Проболтали мы со Шведом в туалете, до конца урока. Как его одного там оставишь и заявишься в класс? Людмила Давыдовна даже сама выходила и смотрела, как меня Швед отмачивает в умывальнике. Посмотрела-посмотрела и отправила в медпункт, но мы туда не пошли. Нормально себя я чувствовал. А на сердечко надо бы обратить внимание. Да-а-а…
Однако прошлая память кое-что помнила и зашевелилась-таки, получив информацию из учебника. Вспомнились и графики тригонометрических функций, и что такое радианные меры.
— И ведь спросит же обязательно, — подумал я про Людмилу Давыдовну и улыбнувшись, продолжил вникать в основы тригонометрии.

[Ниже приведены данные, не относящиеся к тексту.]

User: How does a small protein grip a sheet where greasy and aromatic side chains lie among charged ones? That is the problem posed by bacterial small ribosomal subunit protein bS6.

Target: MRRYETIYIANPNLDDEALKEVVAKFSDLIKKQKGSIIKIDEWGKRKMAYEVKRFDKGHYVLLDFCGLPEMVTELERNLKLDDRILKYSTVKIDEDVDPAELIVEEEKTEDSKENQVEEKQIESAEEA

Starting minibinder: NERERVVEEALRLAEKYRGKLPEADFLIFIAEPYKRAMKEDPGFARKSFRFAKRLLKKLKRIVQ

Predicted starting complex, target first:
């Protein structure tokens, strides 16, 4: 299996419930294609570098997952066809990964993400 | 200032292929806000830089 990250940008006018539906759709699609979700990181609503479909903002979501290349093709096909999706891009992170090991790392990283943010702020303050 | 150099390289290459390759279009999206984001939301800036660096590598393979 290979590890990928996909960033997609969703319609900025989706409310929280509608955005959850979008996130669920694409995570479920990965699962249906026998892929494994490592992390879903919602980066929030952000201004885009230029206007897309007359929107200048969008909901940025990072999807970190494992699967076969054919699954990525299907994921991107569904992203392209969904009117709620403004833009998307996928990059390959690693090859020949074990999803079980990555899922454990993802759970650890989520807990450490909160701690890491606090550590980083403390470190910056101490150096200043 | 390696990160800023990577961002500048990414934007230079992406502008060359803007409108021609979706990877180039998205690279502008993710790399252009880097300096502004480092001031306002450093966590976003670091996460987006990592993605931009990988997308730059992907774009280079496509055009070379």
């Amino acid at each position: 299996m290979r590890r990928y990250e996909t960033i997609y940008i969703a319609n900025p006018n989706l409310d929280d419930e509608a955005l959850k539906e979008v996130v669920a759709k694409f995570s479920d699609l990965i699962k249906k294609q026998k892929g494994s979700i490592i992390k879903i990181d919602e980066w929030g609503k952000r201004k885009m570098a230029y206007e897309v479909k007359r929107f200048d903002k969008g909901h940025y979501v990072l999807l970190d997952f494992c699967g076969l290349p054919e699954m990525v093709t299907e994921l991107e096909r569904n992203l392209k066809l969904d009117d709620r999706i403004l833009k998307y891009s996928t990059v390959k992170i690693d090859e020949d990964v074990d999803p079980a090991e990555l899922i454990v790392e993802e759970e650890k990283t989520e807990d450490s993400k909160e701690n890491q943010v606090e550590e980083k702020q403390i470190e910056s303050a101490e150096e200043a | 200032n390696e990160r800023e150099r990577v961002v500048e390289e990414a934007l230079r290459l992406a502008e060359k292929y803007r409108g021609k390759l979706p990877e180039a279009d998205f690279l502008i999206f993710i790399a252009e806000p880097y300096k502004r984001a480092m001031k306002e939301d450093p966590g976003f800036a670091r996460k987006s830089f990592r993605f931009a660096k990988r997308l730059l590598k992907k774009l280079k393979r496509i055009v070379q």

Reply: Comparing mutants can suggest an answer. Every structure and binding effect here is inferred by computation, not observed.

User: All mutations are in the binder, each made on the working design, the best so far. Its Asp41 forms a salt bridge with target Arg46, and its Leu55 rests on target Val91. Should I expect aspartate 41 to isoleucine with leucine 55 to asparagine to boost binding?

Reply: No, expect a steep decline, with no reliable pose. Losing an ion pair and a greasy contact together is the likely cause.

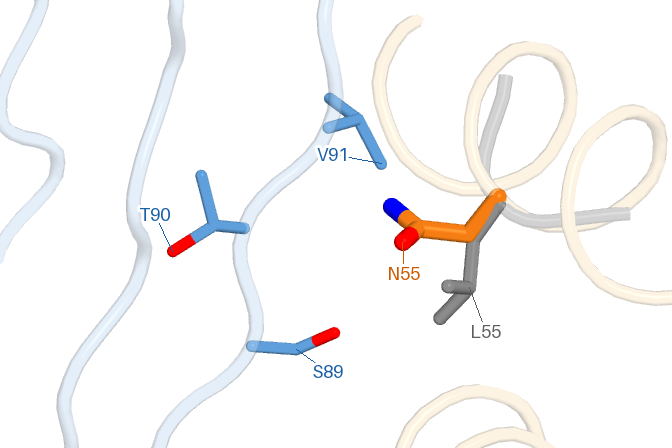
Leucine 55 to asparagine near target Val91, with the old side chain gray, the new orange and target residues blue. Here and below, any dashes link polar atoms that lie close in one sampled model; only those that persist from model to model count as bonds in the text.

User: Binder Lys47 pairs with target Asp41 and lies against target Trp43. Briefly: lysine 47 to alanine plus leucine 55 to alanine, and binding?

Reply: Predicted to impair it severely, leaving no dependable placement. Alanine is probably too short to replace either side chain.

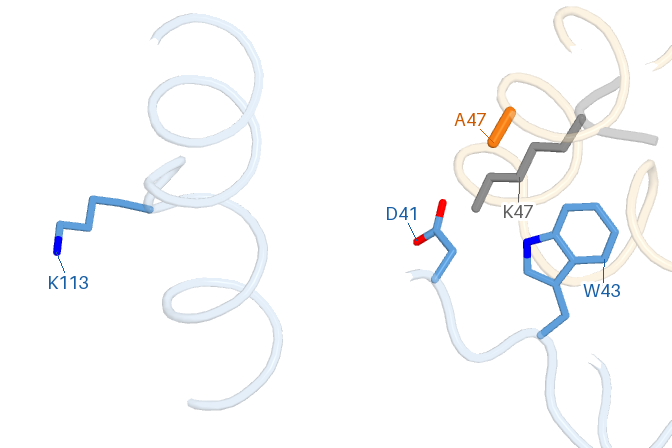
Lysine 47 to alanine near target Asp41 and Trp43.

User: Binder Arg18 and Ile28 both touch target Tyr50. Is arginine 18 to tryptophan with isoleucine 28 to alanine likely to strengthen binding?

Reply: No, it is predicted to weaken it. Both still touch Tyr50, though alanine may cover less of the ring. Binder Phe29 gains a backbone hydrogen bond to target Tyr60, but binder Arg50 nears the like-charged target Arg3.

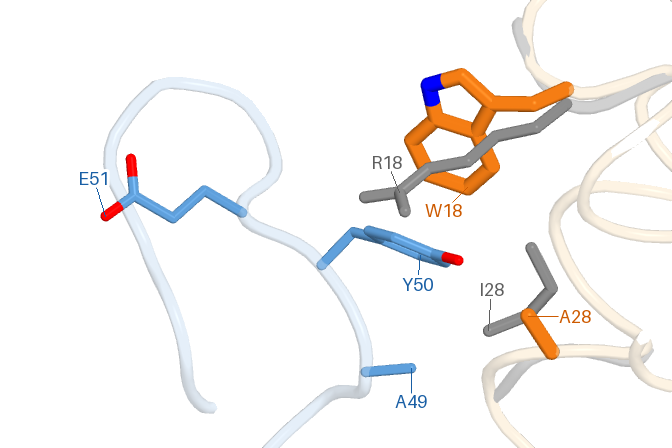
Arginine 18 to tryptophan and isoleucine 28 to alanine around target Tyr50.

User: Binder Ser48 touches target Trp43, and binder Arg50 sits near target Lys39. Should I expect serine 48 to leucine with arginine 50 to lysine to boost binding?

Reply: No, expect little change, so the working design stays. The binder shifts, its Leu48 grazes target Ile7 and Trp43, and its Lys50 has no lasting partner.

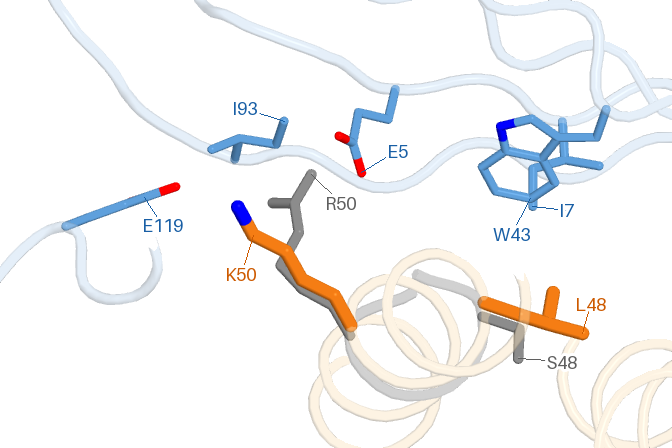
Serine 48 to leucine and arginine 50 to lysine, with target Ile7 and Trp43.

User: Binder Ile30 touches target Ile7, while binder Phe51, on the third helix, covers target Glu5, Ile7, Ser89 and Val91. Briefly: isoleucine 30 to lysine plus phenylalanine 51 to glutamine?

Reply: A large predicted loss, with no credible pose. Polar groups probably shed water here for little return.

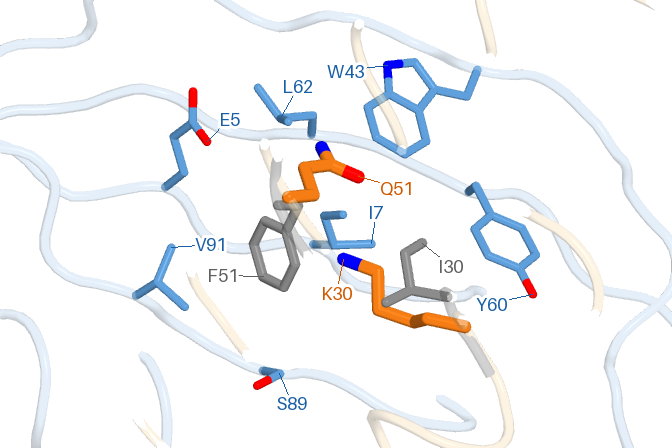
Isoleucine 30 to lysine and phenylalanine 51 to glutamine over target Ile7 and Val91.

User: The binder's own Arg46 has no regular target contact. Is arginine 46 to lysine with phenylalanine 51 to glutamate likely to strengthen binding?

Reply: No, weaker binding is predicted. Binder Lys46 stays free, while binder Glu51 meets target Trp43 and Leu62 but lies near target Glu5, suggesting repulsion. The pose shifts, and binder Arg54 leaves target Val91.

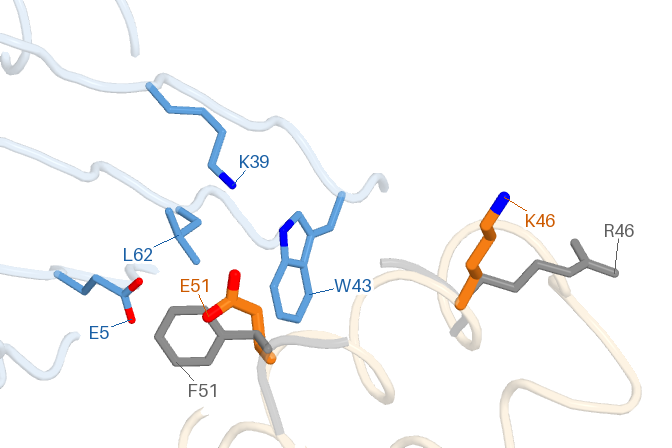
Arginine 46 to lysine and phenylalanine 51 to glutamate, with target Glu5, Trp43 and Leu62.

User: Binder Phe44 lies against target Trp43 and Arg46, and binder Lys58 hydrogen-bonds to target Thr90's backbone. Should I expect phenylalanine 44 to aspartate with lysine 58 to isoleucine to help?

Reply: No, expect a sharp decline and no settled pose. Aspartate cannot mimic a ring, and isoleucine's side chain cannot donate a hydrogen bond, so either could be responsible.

— Всё остальное — побоку, — подумал я и вздохнул. — Как я мог это перестать учить? А ведь перестал и из-за Светланы, да. Любовь-морковь вскружила голову. Она и сейчас из головы не шла, всплывая передо мной словно голограмма, так, что я вынужден был прилагать усилия, чтобы сконцентрироваться на предмете математическом, а не виртуальном. О! Слово какое?! Виртуальный! Не ещё такого слова! А у меня есть. Мля-я-я… Тангенс и котангенс числового аргумента это — тригонометрические функции, которые определяются как отношения определённых величин, связанных с числовым аргументом.
Тангенс числа t — это отношение ординаты к абсциссе точки единичной окружности, соответствующей числу t. В другой равносильной формулировке тангенс числа t — это отношение синуса этого числа к косинусу.
Котангенс числа t — это отношение абсциссы к ординате точки единичной окружности, соответствующей числу t. Другая формулировка: котангенс числа t — это отношение косинуса числа t к синусу числа t.
Область значений тангенса и котангенса — вся числовая прямая, то есть эти функции могут принимать любые значения.